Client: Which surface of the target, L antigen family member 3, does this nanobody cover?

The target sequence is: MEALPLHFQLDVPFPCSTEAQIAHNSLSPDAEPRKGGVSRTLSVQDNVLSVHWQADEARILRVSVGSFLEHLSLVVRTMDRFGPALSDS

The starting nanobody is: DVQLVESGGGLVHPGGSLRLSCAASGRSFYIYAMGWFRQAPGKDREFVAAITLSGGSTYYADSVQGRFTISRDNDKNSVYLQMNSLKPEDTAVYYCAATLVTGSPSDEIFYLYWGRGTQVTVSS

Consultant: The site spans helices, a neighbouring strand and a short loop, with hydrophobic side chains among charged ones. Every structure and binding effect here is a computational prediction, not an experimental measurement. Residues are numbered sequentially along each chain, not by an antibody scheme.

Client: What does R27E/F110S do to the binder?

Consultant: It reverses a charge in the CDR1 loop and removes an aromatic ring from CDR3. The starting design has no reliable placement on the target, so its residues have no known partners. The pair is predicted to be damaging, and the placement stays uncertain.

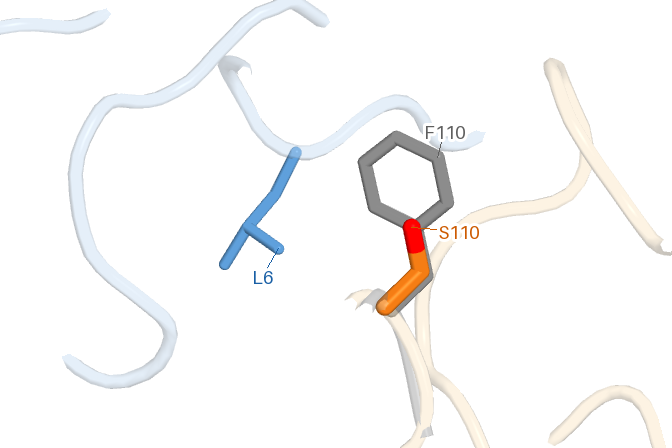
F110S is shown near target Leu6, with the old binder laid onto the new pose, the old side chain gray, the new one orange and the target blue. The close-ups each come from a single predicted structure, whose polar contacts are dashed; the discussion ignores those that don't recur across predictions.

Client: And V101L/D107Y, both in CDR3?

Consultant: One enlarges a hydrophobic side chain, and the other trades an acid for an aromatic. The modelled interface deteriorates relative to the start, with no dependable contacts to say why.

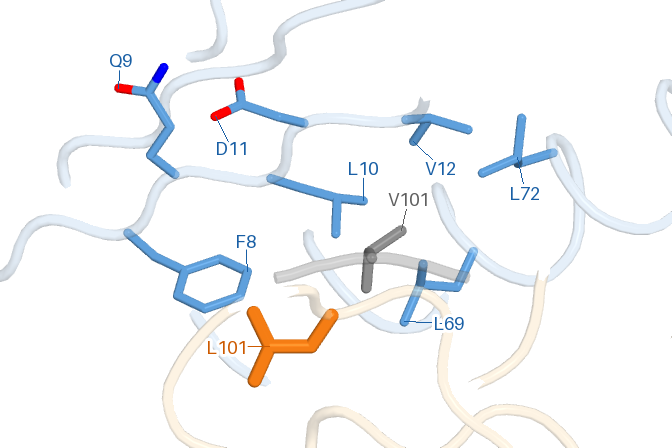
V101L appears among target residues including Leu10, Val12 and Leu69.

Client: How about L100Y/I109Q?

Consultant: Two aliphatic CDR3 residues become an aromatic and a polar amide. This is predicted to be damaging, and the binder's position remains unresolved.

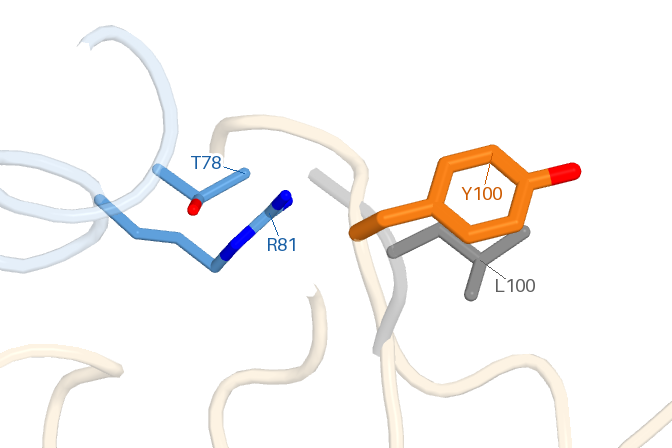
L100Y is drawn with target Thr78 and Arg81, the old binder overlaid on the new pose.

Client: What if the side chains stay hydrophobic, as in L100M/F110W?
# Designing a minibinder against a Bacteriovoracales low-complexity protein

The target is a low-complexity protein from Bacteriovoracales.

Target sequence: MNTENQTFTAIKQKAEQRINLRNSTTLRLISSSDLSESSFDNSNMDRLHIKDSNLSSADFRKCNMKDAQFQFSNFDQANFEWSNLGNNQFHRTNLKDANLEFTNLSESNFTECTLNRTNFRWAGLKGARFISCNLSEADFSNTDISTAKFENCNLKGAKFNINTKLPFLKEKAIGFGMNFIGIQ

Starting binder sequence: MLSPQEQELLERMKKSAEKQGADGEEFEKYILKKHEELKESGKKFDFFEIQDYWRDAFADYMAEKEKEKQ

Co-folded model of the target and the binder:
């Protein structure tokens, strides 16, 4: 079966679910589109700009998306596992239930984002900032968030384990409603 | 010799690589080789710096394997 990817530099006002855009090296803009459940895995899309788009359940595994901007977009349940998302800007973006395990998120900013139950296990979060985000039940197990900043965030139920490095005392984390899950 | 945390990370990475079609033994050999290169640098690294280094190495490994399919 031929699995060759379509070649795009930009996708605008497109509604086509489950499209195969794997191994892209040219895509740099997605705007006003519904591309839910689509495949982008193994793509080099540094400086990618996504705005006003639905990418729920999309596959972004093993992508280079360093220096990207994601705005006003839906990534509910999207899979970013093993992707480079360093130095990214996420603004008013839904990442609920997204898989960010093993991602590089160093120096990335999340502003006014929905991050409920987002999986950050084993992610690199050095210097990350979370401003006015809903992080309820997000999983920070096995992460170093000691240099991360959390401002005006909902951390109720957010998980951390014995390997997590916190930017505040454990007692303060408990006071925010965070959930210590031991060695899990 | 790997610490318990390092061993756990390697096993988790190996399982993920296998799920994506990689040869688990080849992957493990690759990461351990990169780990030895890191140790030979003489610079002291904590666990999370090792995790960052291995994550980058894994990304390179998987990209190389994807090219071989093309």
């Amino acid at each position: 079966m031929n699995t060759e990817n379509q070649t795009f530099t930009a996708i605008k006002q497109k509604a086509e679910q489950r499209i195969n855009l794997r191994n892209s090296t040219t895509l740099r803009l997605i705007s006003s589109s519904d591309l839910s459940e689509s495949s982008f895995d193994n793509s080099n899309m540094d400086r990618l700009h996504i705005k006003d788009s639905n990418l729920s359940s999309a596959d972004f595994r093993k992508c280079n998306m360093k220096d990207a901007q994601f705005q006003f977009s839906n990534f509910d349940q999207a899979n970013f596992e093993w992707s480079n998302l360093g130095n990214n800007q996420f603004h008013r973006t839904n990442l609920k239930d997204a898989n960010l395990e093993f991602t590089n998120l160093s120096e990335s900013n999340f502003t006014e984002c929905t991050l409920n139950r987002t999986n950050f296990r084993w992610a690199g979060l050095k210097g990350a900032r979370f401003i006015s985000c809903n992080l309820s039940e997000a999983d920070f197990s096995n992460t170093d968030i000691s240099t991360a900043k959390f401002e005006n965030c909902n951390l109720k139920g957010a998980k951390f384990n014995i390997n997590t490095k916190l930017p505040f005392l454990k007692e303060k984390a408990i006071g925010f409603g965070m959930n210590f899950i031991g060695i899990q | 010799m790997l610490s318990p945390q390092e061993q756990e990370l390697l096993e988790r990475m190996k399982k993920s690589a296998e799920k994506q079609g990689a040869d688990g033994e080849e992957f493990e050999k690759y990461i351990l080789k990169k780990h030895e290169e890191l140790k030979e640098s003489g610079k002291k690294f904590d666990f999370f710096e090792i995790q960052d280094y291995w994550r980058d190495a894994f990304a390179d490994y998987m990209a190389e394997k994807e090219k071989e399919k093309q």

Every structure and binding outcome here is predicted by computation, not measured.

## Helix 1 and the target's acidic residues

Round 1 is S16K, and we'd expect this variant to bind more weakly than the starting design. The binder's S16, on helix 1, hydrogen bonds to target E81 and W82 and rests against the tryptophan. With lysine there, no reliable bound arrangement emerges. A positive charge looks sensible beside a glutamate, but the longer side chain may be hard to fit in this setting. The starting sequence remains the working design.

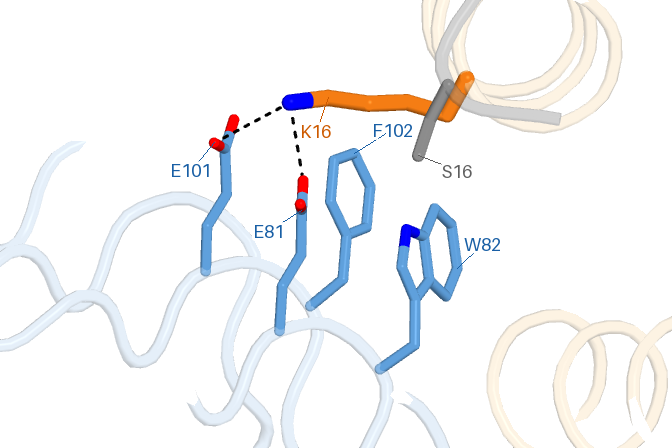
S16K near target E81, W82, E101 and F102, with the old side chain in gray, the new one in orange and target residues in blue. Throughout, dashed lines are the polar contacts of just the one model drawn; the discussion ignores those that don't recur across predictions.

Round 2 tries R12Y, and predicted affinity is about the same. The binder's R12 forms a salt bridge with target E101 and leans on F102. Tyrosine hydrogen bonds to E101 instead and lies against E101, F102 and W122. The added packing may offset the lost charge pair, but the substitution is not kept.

EXERCISE:
Find each line in the records above that contains "damaging", and copy it.

YOUR RESPONSE:
Consultant: It reverses a charge in the CDR1 loop and removes an aromatic ring from CDR3. The starting design has no reliable placement on the target, so its residues have no known partners. The pair is predicted to be damaging, and the placement stays uncertain.
Consultant: Two aliphatic CDR3 residues become an aromatic and a polar amide. This is predicted to be damaging, and the binder's position remains unresolved.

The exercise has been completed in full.